NEW YORK — The polio virus has been found in New York City’s wastewater in another sign that the disease, which hadn’t been seen in the U.S. in a decade, is quietly spreading among unvaccinated people, health officials said Friday.

The presence of the poliovirus in the city’s wastewater suggests likely local circulation of the virus, the city and New York state health departments said.

Mary T. Bassett State Health Commissioner stated that although the detection of poliovirus is concerning, it’s not alarming.

“The risk to New Yorkers is real but the defense is so simple — get vaccinated against polio,” New York City Health Commissioner Dr. Ashwin Vasan said in a statement. “With polio circulating in our communities there is simply nothing more essential than vaccinating our children to protect them from this virus, and if you’re an unvaccinated or incompletely vaccinated adult, please choose now to get the vaccine. Polio is entirely preventable and its reappearance should be a call to action for all of us.”

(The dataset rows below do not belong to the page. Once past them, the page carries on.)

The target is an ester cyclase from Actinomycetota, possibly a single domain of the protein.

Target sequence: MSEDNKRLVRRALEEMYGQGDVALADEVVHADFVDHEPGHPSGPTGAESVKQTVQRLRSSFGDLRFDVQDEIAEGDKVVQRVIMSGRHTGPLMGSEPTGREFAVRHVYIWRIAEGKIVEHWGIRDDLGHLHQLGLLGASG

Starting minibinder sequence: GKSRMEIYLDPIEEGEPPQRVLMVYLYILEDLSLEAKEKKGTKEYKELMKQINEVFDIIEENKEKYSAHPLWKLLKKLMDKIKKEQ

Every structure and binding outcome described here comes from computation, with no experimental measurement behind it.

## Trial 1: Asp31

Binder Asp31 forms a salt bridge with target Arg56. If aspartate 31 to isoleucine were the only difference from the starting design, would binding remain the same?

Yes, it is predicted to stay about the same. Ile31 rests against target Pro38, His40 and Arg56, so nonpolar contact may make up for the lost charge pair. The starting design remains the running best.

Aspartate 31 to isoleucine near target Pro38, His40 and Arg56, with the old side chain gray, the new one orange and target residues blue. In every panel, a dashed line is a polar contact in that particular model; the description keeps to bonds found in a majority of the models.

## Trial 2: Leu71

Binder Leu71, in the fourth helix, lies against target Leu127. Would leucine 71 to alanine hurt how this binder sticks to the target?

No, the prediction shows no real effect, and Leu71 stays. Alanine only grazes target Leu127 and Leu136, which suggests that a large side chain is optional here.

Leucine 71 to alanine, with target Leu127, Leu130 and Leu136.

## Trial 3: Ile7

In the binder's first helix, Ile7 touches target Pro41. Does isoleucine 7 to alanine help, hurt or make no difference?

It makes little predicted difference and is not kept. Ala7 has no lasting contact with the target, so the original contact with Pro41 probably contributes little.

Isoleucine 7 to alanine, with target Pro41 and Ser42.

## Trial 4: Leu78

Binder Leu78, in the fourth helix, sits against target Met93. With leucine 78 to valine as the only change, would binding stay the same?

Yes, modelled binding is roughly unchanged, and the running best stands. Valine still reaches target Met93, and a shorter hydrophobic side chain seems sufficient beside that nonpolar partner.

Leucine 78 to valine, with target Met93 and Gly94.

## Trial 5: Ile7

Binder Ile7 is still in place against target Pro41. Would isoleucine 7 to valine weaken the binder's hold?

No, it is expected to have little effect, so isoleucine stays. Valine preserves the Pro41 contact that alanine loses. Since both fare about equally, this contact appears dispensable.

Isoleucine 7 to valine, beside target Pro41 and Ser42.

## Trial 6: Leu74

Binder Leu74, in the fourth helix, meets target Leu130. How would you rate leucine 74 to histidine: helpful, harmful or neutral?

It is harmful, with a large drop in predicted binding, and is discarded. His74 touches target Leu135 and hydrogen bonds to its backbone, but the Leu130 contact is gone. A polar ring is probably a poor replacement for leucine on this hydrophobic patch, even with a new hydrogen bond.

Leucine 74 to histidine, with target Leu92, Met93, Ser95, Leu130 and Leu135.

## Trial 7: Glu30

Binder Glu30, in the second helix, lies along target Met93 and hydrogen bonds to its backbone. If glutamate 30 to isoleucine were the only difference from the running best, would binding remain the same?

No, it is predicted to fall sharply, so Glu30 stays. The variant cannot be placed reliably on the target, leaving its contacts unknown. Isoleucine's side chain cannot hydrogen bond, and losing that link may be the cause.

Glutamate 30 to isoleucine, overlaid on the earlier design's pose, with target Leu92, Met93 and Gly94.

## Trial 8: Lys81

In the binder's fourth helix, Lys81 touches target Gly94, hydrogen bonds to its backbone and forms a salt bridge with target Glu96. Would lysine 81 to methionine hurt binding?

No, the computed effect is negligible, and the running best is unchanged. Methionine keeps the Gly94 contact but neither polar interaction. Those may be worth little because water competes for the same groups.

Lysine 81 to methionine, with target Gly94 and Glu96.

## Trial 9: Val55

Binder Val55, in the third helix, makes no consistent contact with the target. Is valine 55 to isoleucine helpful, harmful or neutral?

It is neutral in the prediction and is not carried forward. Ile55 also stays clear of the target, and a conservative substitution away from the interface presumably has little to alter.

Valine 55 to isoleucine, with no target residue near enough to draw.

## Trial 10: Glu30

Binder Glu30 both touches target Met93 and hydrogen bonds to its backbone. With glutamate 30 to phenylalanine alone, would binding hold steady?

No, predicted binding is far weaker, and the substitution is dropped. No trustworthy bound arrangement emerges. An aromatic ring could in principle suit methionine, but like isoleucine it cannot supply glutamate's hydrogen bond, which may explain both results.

Learn More Polio’s Arrival in the U.S. Is Another Urgent Reminder That Kids Need to Get Vaccinated

New York City faces polio because city officials have been unable to vaccine vulnerable groups against monkeypox. They also need to adjust to the new COVID-19 guidelines.

“We are dealing with a trifecta,” Mayor Eric Adams said Friday on CNN. “COVID is still very much here. Polio, we have identified polio in our sewage, and we’re still dealing with the monkeypox crisis. However, the team is present. And we’re coordinating and we’re addressing the threats as they come before us, and we’re prepared to deal with them with the assistance of Washington, D.C.”

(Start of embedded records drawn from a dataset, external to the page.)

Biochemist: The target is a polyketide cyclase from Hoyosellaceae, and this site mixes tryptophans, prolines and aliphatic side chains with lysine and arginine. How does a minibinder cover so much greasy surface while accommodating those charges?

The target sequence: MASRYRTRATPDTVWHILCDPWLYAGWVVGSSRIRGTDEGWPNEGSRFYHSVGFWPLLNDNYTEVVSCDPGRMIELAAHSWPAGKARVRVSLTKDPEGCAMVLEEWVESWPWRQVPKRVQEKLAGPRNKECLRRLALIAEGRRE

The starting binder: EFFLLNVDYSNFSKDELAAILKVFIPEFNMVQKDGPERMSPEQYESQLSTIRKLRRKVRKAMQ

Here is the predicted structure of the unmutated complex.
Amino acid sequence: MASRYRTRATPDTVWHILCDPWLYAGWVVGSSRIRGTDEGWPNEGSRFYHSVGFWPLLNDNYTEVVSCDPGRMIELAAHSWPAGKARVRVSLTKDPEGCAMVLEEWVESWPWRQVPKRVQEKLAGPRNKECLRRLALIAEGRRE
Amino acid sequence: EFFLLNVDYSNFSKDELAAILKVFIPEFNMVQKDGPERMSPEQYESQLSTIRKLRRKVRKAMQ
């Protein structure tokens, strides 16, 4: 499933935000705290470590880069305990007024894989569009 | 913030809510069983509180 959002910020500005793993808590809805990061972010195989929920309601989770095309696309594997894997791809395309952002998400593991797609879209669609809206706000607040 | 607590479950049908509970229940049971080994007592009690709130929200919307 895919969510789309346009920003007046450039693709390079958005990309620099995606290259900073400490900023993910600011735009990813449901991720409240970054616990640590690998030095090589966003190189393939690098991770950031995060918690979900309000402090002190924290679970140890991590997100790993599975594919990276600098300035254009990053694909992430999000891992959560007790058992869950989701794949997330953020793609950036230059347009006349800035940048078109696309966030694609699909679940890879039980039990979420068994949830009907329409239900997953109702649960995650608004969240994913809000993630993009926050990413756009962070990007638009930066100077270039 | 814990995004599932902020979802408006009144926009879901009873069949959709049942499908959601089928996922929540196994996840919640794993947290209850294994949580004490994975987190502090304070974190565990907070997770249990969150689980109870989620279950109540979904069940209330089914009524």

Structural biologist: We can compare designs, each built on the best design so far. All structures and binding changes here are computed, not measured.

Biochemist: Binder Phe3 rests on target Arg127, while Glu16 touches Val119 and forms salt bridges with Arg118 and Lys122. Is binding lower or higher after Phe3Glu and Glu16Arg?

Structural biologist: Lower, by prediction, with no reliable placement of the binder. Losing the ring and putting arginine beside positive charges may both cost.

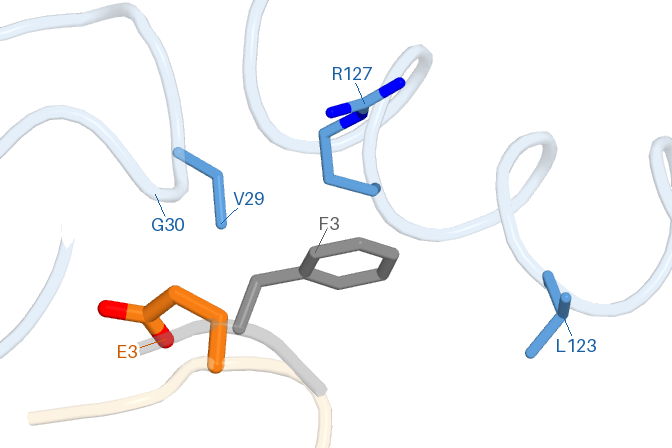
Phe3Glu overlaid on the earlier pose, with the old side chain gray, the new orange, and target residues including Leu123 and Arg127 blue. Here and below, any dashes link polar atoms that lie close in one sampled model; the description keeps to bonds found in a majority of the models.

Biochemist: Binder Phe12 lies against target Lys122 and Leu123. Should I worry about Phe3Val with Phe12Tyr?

After British health officials reported that the virus had spread to London, but no case was found in London, the New York City announcement regarding the discovery of the Polio virus comes just a few hours after the British Health Authorities announced the news about the New York City outbreak. Tuesday’s announcement allowed children between the ages of 1 and 9 in London to be eligible for booster doses.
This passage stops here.